Friday, August 05, 2011

Reason

An old joke, which I have not been able to adequately source, says this: "The effective IQ of a committee is the highest individual IQ divided by the number of members." This, of course, goes against memes like the wisdom of crowds or the virtues of democracy. But that is only because it is the flip side of such memes: crowds are also mobs, and democracies can be tyrannies from a majority which might be less qualified to make decisions.

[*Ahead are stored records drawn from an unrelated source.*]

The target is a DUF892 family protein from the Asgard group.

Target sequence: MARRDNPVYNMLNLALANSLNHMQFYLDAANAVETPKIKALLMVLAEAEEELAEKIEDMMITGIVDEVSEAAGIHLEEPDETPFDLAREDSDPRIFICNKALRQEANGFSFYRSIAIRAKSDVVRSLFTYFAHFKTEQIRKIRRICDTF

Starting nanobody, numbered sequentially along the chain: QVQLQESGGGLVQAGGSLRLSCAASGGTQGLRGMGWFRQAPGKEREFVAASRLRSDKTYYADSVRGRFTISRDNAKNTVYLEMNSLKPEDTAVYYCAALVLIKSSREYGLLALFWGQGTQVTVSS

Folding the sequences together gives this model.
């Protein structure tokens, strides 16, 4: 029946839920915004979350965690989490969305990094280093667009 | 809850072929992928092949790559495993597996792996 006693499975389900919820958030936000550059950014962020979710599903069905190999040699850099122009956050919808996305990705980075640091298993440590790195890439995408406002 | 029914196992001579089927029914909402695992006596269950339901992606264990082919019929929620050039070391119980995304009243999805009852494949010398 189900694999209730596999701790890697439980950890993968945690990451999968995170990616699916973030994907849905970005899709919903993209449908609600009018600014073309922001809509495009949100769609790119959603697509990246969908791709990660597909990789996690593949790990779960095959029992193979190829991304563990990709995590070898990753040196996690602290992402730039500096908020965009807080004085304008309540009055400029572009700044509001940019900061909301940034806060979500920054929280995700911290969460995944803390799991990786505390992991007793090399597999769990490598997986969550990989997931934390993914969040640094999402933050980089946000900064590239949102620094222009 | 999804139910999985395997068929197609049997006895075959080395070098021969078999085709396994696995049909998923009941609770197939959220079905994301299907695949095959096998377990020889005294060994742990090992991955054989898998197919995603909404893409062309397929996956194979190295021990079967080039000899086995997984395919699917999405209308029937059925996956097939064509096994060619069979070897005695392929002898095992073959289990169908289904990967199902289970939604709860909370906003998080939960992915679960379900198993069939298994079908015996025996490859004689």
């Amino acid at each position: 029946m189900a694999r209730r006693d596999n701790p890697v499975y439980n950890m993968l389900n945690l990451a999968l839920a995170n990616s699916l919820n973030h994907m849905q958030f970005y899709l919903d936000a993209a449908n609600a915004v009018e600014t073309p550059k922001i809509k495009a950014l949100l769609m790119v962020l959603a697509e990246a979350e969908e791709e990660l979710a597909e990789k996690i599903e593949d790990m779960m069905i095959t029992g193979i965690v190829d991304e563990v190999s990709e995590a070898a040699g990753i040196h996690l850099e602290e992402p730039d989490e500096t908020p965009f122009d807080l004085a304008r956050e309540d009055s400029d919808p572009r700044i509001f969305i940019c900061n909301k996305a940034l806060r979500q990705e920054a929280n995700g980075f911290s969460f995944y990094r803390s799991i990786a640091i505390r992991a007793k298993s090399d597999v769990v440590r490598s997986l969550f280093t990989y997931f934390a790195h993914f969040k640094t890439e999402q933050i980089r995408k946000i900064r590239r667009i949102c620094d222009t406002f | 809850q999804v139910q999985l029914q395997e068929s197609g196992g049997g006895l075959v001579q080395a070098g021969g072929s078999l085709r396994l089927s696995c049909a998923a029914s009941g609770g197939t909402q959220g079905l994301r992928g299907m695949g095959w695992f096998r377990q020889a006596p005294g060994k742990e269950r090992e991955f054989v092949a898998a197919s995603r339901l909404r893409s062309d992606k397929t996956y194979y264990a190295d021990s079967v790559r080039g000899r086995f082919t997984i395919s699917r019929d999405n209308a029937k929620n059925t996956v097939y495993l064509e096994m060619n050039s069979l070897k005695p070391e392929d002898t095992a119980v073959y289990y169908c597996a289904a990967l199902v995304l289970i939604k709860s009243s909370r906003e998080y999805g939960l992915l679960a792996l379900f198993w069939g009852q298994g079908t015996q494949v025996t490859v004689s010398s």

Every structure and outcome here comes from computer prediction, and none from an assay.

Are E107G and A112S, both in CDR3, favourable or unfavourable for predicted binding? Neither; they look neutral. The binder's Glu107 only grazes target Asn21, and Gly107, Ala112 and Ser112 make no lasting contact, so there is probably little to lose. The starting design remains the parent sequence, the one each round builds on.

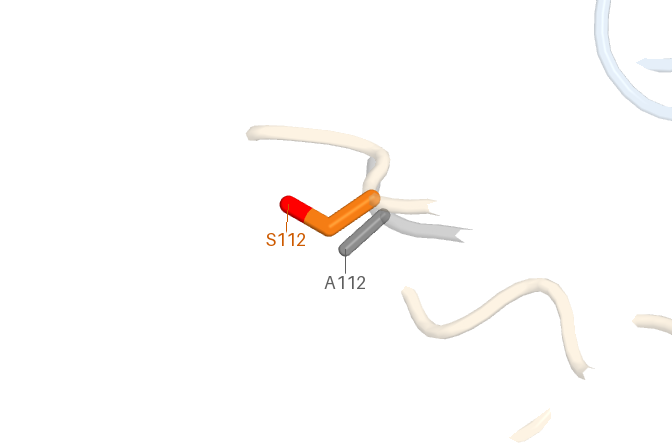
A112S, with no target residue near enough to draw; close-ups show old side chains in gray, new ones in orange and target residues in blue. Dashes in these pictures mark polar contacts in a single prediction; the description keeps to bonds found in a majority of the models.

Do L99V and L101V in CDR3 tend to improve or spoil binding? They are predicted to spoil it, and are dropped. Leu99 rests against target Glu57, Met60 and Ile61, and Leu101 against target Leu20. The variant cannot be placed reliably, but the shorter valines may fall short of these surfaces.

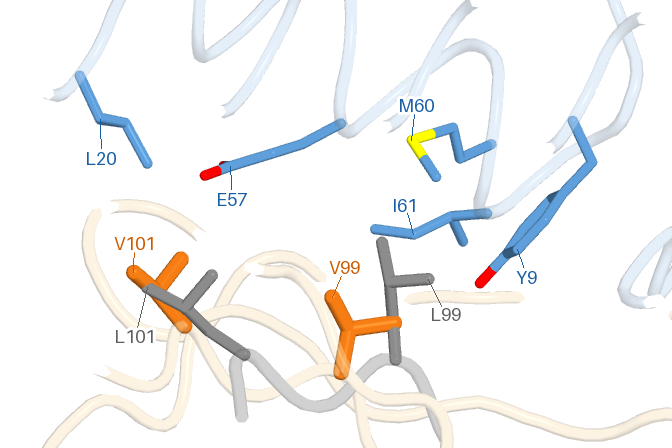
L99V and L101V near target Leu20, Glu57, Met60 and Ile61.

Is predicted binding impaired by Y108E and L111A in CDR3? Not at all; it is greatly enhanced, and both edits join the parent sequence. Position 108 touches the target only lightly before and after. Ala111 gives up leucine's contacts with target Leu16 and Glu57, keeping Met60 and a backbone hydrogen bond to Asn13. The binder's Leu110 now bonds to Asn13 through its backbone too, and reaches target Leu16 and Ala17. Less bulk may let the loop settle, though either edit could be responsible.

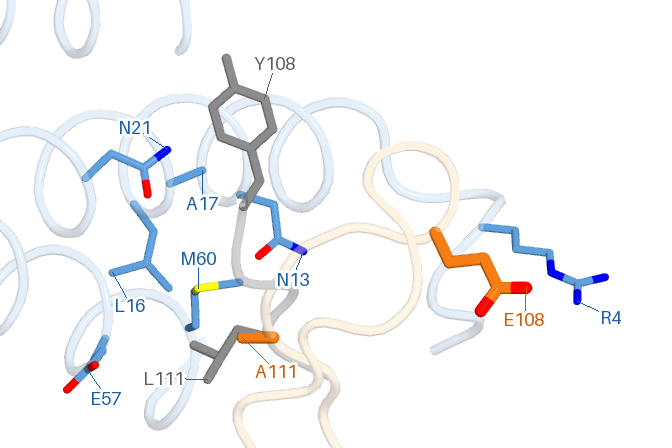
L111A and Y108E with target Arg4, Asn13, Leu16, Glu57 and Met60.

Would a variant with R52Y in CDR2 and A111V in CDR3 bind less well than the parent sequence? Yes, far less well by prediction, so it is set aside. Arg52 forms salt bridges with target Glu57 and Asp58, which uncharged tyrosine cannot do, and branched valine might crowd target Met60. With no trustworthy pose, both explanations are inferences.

I have been in meetings at which reasonable, intelligent and articulate members have cobbled together compromises which are untenable and inadequate; at which said members seem to have consumed too many cream-puffs, which seem to have gone to their heads; at which said heads have turned to gossip-churning mush incapable of strategic planning. And thus, anecdotally, the old joke can indeed seem true.

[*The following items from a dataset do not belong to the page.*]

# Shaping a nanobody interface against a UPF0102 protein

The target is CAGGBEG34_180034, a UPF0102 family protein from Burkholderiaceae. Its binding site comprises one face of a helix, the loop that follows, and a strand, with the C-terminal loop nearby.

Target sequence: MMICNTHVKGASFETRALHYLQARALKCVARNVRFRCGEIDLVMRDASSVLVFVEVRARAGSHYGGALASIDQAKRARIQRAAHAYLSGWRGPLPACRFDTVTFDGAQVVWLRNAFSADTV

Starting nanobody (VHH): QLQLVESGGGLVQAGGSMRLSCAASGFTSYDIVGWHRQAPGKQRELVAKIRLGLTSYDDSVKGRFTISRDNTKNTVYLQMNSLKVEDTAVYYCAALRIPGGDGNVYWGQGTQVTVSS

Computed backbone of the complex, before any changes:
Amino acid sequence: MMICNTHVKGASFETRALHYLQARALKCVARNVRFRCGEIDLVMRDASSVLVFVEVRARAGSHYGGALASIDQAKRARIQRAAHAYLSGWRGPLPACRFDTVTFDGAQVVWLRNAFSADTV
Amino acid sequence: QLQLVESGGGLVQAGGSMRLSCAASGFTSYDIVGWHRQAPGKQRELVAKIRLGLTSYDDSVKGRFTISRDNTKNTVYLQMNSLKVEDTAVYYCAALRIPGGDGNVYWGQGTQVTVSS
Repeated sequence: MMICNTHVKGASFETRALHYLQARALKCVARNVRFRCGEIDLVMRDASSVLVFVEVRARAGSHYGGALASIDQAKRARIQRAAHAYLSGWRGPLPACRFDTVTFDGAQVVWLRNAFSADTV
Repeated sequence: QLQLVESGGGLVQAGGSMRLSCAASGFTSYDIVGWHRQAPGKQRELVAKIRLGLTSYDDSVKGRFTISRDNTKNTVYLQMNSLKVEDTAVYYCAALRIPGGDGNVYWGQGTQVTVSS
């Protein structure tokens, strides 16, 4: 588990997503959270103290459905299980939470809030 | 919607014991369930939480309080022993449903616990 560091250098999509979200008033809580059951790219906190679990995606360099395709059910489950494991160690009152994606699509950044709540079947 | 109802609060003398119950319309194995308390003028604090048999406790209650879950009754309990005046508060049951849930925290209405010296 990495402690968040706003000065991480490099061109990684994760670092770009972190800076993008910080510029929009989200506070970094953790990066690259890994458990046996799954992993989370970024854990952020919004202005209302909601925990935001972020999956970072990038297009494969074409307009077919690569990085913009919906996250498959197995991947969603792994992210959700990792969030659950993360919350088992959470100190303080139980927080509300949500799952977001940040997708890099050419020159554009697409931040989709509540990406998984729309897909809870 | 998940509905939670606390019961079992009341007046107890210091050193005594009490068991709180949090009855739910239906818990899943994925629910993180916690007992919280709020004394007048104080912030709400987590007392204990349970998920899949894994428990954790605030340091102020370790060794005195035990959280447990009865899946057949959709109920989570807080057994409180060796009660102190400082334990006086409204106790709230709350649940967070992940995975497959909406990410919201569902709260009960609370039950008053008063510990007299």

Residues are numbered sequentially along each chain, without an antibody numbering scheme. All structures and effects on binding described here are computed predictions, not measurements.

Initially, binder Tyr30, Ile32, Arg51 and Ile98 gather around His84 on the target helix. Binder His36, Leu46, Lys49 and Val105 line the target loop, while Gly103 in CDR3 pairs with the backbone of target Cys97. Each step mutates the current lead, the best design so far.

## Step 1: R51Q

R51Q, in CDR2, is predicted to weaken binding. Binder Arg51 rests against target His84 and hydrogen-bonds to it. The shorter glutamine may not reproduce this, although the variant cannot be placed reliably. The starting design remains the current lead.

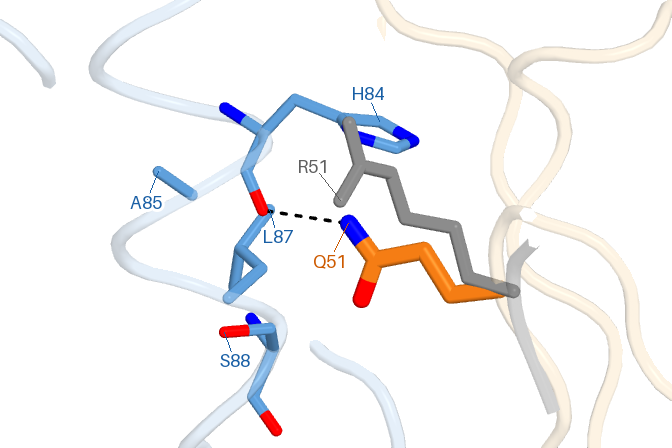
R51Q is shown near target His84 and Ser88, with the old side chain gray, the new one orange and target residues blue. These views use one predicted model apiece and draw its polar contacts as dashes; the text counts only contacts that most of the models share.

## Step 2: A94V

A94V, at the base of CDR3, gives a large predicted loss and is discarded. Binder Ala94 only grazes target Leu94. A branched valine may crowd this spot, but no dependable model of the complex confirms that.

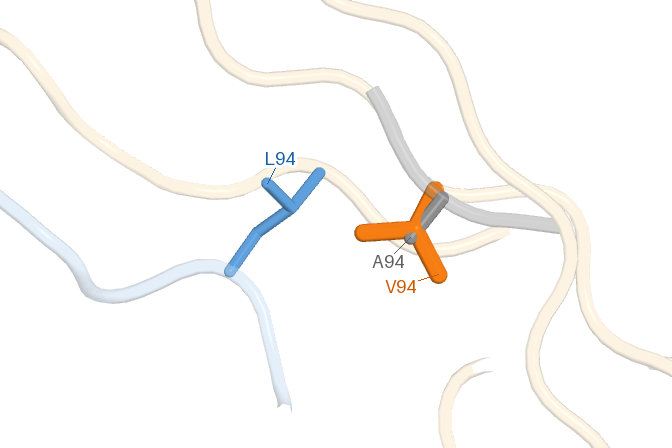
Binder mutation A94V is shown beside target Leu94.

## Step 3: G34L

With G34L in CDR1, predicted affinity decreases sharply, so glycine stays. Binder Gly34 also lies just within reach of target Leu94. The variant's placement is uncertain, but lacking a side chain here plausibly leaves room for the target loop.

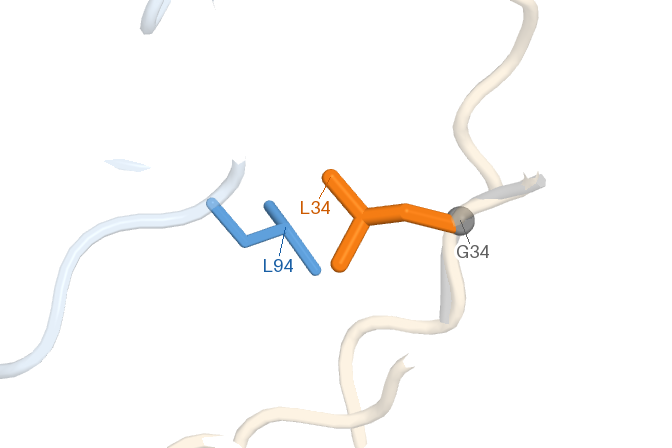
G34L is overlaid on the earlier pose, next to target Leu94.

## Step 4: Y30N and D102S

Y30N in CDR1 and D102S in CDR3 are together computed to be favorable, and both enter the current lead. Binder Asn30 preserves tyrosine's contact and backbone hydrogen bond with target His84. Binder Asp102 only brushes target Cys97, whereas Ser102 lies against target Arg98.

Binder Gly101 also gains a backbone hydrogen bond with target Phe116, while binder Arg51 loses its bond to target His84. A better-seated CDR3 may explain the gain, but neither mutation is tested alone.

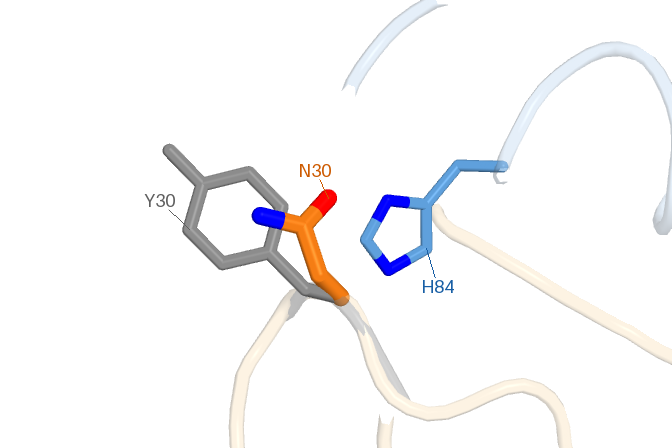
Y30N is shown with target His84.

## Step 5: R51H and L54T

The world has invested itself in faith of a secular kind — money, machines, meritocracy. This is not surprising, since 'secular' means 'worldly'. What is surprising even though it should not be is that this faith relies on a system of the world that could only be held together by perfect knowledge delivered without mediation — literally 'immediate' — but such a system does not exist. We have put our faith in illusion, as a Buddhist might say; the ancient Israelite would say, "He hangeth the world upon nothing."

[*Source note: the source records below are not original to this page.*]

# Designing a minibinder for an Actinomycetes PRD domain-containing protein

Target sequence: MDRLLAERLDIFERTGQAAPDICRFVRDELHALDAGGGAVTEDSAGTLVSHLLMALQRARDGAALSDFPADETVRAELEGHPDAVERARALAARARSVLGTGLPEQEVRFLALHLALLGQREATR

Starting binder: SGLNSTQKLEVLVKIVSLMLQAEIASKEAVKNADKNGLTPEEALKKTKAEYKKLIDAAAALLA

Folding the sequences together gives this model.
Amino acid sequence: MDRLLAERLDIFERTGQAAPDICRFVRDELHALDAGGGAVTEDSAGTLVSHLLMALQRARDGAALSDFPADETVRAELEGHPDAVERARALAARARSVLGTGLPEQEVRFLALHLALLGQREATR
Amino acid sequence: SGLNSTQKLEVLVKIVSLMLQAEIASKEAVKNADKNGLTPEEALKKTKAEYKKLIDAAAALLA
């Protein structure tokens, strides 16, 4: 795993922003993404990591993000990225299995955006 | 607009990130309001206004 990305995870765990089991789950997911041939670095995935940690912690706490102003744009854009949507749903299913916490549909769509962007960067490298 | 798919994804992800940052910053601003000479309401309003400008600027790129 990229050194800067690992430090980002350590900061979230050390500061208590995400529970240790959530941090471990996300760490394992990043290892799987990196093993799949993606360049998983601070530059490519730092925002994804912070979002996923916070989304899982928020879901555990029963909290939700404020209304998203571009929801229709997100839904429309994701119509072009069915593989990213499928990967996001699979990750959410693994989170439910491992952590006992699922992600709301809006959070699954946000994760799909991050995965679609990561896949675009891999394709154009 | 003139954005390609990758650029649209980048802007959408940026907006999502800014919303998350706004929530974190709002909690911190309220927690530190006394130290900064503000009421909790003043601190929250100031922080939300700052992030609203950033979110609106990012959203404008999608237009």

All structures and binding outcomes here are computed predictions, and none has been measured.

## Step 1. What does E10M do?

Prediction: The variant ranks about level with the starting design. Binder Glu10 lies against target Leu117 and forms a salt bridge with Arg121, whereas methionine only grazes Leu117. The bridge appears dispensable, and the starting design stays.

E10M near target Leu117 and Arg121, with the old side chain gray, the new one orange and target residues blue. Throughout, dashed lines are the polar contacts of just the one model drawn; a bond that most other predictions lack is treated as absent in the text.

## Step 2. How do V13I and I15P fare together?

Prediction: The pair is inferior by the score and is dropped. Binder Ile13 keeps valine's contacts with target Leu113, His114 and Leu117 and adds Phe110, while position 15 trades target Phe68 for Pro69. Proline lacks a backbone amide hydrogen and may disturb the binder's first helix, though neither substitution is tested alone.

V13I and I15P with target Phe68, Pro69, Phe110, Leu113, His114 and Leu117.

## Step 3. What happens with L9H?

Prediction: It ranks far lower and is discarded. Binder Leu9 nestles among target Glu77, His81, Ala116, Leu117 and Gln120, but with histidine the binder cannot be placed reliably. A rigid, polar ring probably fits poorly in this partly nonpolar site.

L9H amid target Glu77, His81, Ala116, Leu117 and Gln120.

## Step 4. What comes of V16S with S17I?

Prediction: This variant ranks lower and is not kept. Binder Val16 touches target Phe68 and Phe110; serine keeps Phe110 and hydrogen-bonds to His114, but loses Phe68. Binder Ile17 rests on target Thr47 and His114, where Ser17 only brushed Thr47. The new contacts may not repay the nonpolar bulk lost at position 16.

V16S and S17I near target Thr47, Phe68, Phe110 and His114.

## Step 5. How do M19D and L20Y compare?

The system has never worked, but the closest approximation of its perfect working has been to benefit of those possessing the most powerful means of attaining knowledge. Knowledge is indeed power, although its sinews might be illusion and materiel.

But nobody has perfect knowledge, and that is why, as we come asymptotically closer to that point, we teeter ever more precariously at the abyss of the catastrophe. Should we fall into it, it is not singularity we will achieve, but nullity. The sky will unfold, the scroll will unroll.

And that will be an end to reason, or any pretense at reasoning.